И вот Тарас Харитонович, живчик по природе, и выпивоха из-за фашистского осколка в ожидании следующий пятилетки, не знал, что делать с этим разваленным колхозом имени вождя мировой революции? а бис его знает! Но надо с чего-то начинать. Даже инвалиды обязаны строить коммунизм.
– Начнем с секретаря партийной организации, - сказал он неожиданно самому себе и стукнул сам себя костылем по лбу от великой радости.
Парторгом может стать кто-то из местных. Надо пробраться в школу: там должны быть на двух ногах, с обеими руками, имея за спиной жизненный опыт и образ великого Сталина в голове.
Начальная школа, в которой было всего пять учеников и четыре преподавателя, выдвинула парторгом Юхимовича, у которого было два диплома - один об окончании университета, другой о...невозможно найти определения..., эдакая маленькая книжечка красного цвета с бородкой Ильича, приподнятой кверху, именуемая партийным билетом. Это был билет в скудный пока что, коммунистический рай еще при социализме. Молодой, энергичный, невыразимо идейный, с Лениным и Сталиным в груди и томами Маркса-Энгельса в голове, Юхимович в колхозе родился, в колхозе вырос, сбежал в университет на учебу и в колхоз имени того же дорогого Ильича вернулся обратно. Подать сюда Юхимовича! Выдвинуть Юхимовича на партийную работу.

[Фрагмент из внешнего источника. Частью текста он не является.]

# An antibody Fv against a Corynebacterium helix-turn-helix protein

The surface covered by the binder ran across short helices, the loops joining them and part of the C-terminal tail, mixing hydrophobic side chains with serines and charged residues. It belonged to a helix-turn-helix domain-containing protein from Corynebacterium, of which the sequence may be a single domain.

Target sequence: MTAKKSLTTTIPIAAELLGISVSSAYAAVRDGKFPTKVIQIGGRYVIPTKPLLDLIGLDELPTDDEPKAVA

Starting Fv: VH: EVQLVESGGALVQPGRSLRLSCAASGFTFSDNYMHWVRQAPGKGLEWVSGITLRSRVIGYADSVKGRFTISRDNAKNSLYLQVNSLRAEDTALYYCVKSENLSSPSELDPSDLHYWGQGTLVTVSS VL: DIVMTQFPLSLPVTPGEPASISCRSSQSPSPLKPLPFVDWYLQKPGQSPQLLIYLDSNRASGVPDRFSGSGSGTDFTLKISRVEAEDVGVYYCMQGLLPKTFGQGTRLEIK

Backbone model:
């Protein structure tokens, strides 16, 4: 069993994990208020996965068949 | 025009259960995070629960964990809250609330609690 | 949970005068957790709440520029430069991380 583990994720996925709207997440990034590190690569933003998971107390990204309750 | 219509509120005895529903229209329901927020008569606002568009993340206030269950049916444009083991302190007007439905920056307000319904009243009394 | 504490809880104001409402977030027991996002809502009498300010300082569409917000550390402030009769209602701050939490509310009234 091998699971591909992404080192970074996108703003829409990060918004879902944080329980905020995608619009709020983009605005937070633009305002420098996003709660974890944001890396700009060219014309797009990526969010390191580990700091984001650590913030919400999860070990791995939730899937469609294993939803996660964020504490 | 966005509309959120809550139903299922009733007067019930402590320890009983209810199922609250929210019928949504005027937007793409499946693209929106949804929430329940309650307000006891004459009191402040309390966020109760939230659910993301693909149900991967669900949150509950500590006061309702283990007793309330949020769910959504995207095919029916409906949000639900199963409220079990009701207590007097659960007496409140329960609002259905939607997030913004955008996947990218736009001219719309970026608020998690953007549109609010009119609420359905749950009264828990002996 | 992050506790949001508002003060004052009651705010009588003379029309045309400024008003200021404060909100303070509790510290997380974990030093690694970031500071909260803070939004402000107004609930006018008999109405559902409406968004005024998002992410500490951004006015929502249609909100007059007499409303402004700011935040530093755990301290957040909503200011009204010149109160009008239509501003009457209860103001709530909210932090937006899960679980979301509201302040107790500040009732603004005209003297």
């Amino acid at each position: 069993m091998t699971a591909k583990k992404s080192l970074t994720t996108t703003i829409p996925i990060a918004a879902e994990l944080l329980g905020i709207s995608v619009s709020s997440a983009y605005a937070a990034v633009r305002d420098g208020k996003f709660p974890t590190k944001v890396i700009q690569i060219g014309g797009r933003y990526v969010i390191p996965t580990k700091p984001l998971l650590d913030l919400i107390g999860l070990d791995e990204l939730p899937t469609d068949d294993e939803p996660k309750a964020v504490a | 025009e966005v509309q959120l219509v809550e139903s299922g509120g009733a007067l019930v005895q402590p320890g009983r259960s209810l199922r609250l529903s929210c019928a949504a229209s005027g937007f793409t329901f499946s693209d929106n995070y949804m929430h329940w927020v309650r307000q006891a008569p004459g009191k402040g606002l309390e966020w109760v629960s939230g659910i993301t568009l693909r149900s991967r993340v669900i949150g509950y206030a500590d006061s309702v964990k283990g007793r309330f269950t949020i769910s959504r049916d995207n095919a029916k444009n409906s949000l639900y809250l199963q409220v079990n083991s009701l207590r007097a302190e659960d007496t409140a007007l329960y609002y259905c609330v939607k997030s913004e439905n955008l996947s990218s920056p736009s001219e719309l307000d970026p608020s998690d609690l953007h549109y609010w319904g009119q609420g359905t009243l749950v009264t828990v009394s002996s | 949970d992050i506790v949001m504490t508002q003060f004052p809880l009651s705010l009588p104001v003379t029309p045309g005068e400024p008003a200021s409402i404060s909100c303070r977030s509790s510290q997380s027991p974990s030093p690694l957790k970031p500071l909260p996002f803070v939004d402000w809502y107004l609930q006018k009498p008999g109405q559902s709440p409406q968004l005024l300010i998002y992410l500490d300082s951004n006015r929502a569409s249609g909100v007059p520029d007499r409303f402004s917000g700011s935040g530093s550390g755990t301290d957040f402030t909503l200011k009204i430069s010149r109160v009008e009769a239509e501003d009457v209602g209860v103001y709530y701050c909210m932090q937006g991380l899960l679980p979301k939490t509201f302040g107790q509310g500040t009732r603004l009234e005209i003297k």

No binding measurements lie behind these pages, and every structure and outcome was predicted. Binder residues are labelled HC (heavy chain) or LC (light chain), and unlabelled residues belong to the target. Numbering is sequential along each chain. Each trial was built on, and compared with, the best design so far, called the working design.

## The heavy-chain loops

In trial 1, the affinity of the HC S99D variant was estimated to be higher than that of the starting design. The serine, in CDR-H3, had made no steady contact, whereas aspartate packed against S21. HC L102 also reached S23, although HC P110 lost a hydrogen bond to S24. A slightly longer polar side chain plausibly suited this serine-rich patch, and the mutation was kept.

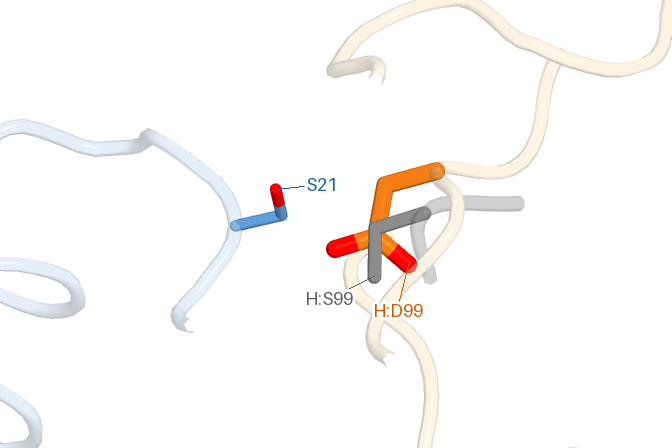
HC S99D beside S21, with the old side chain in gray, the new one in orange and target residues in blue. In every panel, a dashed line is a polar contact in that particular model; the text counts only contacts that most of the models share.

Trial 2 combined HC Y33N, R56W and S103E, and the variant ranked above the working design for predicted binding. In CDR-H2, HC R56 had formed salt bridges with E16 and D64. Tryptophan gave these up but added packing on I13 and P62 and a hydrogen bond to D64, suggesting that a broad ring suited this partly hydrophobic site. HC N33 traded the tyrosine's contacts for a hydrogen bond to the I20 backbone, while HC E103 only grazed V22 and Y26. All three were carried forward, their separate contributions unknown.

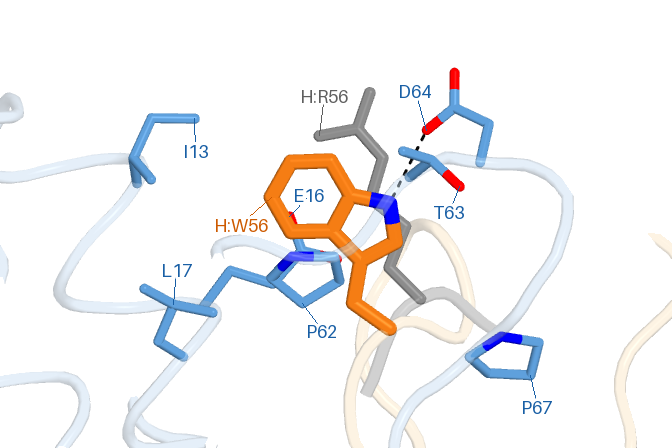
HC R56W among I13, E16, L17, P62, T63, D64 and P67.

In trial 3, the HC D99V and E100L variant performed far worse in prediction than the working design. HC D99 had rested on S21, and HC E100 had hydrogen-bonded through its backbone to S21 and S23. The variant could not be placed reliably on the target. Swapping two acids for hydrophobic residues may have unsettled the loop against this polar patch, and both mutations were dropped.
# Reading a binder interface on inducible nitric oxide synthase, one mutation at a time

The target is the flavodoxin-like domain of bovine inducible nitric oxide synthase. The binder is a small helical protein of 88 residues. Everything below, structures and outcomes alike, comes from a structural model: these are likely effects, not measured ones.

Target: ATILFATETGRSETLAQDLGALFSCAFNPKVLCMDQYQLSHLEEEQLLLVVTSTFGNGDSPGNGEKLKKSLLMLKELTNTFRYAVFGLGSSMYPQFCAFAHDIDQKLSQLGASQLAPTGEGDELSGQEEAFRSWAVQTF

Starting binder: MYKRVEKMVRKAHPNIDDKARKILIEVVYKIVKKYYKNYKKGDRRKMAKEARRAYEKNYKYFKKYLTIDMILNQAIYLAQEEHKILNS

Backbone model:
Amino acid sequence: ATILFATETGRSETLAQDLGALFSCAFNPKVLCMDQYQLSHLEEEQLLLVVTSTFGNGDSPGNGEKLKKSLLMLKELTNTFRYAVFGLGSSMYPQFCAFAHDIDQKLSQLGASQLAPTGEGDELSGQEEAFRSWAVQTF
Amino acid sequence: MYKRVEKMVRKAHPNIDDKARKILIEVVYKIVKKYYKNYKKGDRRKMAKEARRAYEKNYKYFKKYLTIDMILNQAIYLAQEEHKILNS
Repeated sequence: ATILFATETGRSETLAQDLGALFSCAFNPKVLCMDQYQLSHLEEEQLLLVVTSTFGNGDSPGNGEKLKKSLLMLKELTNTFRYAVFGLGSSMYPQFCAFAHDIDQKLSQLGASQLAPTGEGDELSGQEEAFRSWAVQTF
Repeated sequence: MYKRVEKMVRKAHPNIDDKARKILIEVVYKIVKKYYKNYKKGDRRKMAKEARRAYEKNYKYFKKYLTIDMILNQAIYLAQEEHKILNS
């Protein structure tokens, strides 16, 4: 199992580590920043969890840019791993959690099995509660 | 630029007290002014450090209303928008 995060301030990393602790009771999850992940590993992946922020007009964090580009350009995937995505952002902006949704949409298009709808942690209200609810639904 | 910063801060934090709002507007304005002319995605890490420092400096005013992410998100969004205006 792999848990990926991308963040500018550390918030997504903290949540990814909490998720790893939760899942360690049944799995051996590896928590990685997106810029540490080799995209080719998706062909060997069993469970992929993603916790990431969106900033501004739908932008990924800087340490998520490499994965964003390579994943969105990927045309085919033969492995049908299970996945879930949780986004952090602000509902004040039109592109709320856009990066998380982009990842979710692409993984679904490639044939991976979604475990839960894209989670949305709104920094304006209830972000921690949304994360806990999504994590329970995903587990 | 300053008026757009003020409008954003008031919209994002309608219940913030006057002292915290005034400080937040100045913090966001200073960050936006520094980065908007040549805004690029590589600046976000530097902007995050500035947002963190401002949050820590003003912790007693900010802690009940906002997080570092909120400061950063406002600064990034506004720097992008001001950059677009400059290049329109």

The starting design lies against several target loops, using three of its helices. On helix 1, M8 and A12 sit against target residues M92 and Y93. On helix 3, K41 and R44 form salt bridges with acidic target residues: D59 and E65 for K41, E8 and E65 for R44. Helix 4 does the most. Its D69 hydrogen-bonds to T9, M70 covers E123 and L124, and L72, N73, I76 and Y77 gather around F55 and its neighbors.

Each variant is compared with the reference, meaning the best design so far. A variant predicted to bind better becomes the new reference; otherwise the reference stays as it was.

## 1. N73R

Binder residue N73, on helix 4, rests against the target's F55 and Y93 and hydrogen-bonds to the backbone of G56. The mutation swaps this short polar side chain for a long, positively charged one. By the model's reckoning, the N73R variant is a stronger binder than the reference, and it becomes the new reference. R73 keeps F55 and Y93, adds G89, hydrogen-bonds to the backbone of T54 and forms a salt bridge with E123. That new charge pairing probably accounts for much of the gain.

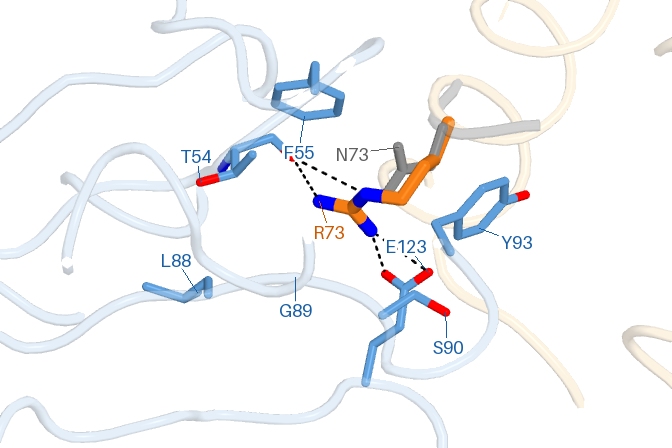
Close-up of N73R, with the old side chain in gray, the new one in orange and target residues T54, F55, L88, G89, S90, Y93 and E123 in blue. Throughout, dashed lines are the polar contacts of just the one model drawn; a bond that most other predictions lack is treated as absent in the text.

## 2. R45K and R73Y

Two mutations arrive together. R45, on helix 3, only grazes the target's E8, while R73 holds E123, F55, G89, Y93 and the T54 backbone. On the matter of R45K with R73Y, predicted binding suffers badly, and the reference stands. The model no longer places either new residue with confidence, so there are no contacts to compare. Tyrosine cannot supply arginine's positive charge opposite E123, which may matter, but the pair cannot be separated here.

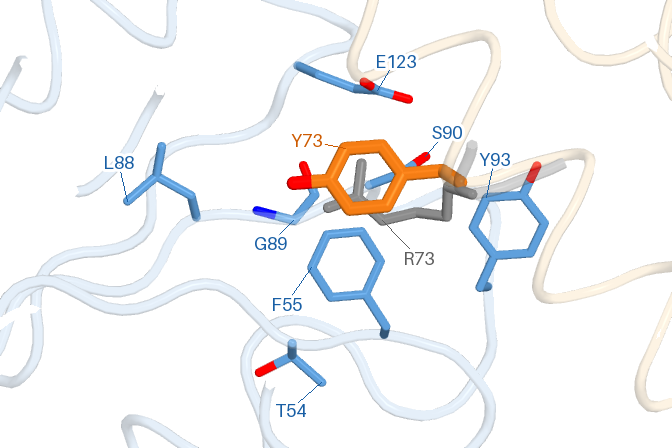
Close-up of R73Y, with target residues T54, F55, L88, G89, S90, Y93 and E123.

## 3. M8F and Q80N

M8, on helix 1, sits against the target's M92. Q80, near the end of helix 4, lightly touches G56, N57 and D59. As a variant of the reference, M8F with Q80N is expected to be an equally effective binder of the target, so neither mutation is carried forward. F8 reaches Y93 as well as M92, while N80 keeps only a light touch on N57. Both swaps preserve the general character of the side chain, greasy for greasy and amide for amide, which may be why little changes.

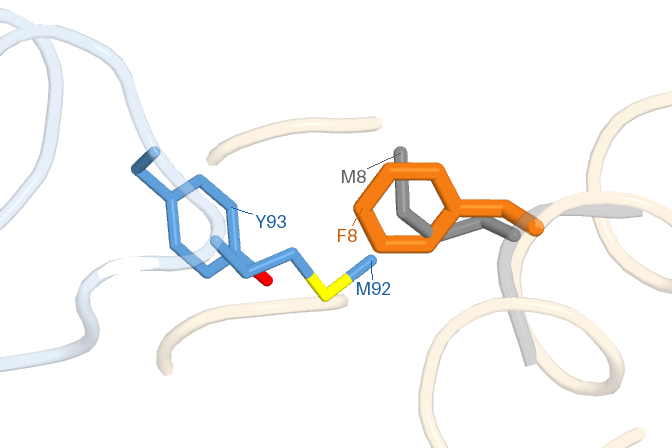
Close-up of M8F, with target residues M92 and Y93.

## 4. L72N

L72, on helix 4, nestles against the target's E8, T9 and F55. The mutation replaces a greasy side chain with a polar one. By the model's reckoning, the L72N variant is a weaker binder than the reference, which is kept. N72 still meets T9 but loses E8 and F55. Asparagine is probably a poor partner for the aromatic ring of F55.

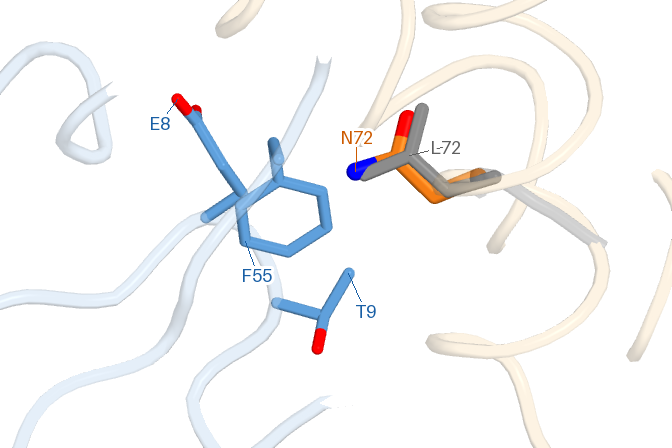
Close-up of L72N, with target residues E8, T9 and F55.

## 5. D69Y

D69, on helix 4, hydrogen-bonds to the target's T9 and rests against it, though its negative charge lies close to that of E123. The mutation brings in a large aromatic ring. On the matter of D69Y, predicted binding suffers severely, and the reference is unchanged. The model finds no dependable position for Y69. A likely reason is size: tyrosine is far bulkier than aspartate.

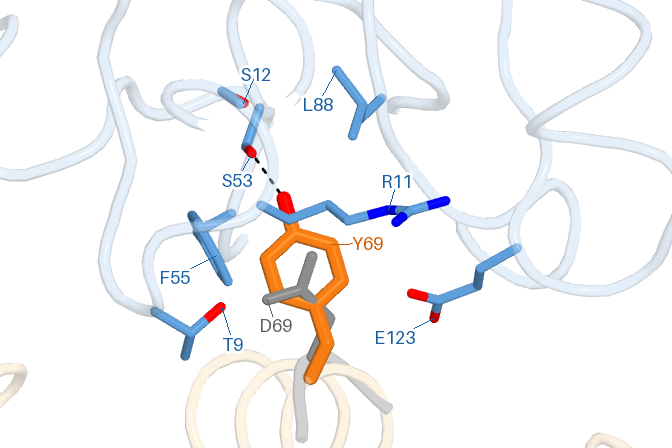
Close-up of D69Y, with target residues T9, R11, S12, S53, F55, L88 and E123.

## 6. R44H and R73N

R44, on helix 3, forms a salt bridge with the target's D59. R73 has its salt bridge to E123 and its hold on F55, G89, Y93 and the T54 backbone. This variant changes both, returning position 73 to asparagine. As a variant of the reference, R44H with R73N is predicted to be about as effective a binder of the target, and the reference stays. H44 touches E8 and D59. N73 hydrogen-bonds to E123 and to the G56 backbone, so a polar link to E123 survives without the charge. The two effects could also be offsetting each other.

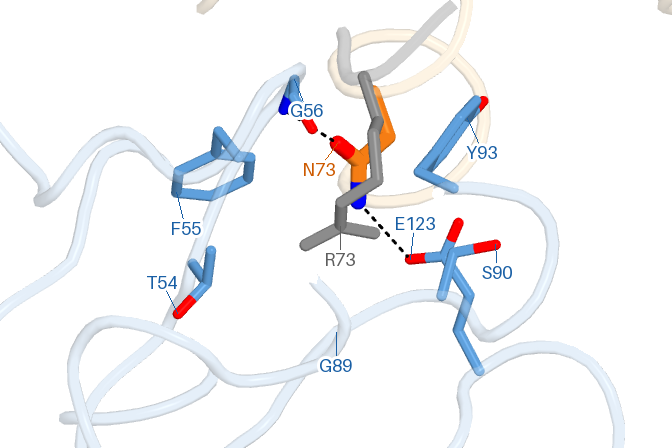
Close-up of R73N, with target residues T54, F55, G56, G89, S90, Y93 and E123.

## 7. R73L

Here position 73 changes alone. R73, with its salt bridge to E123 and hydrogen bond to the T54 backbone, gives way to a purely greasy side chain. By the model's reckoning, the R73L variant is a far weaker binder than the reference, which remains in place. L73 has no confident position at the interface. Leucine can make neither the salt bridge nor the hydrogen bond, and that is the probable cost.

Андрей Юхимович сначала долго отмывался от деревенской пыли и грязи и даже свиного навоза, поскольку жена всегда откармливала хряка при помощи мужа, побрился, надел костюм, повязал галстук, как доказательство учености и интеллигентности, и с небольшим портфелем под мышкой, явился в колхозную контору к председателю-фронтовику по вызову.
Тарас Харитонович сидел в своем рабочем кабинете на стуле с тремя ножками, за обшарпанным столом с важным видом, как командир за штурвалом корабля и когда посетитель открыл дверь, нарочно уткнулся в бумаги. Он читал пока по слогам, но любую бумагу, ее содержание понимал правильно и мог выразить одним словом - вперед!